The move by SWX, which is an offshoot of the main Swiss stock exchange, is thought to be an attempt to grab more market share and comes as the major stock markets around the world are merging with rivals in an effort to dominate the share trading and settlement market.
The biggest Swiss companies, including Novartis and Nestlé, trade on virt-x, which was set up last year when the Swiss stock exchange, Europe's fourth-largest bourse, merged with Tradepoint, the London-based electronic market. The company aimed to revolutionise European share dealing by offering cross-border trading at domestic prices.

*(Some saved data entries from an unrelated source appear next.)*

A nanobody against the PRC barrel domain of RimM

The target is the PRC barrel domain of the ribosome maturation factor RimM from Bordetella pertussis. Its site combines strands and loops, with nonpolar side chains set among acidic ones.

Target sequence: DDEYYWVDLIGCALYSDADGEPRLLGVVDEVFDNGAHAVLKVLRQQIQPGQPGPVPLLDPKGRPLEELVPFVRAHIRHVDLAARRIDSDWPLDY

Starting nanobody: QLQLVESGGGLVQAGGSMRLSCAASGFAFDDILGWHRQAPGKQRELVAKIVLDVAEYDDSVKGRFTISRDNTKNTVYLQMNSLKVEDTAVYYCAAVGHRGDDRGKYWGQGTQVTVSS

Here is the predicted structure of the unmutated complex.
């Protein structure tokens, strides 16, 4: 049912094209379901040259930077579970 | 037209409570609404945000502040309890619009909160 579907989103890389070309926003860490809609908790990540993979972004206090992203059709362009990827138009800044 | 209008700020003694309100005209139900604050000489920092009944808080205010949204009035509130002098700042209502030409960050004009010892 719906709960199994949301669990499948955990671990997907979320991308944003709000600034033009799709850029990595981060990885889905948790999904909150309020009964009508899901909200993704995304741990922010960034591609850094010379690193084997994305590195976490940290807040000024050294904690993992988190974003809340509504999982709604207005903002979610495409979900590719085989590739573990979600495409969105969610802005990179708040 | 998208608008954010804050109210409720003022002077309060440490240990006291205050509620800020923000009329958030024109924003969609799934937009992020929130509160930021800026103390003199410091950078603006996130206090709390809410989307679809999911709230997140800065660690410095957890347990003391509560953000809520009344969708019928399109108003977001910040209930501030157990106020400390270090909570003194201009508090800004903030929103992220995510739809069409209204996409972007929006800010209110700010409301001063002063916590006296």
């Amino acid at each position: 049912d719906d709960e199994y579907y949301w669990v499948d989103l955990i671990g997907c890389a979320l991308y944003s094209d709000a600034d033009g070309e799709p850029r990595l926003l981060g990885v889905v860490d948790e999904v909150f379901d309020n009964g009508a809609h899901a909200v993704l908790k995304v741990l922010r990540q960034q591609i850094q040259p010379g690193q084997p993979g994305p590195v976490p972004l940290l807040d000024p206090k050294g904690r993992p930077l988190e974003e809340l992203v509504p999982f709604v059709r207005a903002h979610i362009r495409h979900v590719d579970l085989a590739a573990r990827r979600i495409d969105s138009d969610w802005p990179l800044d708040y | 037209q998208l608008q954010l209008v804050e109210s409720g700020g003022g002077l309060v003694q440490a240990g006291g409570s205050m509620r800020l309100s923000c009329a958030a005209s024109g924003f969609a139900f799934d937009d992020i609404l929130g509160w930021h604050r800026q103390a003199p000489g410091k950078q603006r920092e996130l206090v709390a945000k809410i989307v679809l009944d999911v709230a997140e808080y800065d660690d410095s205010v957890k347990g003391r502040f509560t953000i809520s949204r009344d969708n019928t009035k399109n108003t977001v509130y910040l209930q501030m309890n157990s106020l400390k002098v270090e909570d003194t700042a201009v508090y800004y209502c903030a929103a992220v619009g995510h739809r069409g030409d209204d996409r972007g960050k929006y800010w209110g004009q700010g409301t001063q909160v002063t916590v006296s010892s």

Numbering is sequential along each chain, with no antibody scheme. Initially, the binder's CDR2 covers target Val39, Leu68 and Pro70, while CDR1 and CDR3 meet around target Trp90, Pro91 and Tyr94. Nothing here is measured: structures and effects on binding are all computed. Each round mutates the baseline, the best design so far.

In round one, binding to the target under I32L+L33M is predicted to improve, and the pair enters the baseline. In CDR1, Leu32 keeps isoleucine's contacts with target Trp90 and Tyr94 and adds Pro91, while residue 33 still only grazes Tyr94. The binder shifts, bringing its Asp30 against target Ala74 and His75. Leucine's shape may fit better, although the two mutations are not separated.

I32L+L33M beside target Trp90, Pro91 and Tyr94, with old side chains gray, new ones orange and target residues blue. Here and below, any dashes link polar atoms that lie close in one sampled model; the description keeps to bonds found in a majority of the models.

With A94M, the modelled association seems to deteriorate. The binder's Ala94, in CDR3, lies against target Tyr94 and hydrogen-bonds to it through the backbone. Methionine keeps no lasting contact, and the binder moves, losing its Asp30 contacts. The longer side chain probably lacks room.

But recently virt-x lost its founding chief executive, Antoinette Hunziker-Ebneter, and it said it would halve the number of shares tradable on its screen-based system after a review of prospects for cross-border dealing.
One analyst commented "this is really them pulling the plug" and "it brings SWX closer to Deutsche Börse".
Juerg Spillmann, head of the SWX executive committee, said: "That is definitely not the case. It is a strategic move, we are not pulling the plug."
SWX already has close ties with Deutsche Börse through its joint ownership of the Frankfurt-based derivatives exchange Eurex and both have a stake in Stoxx, the pan-European indices firm.
European exchanges have been consolidating around the London Stock Exchange, Deutsche Börse and Euronext, the Paris-Amsterdam-Brussels bourse body which has recently added Lisbon and the London International Financial Futures Exchange to its portfolio.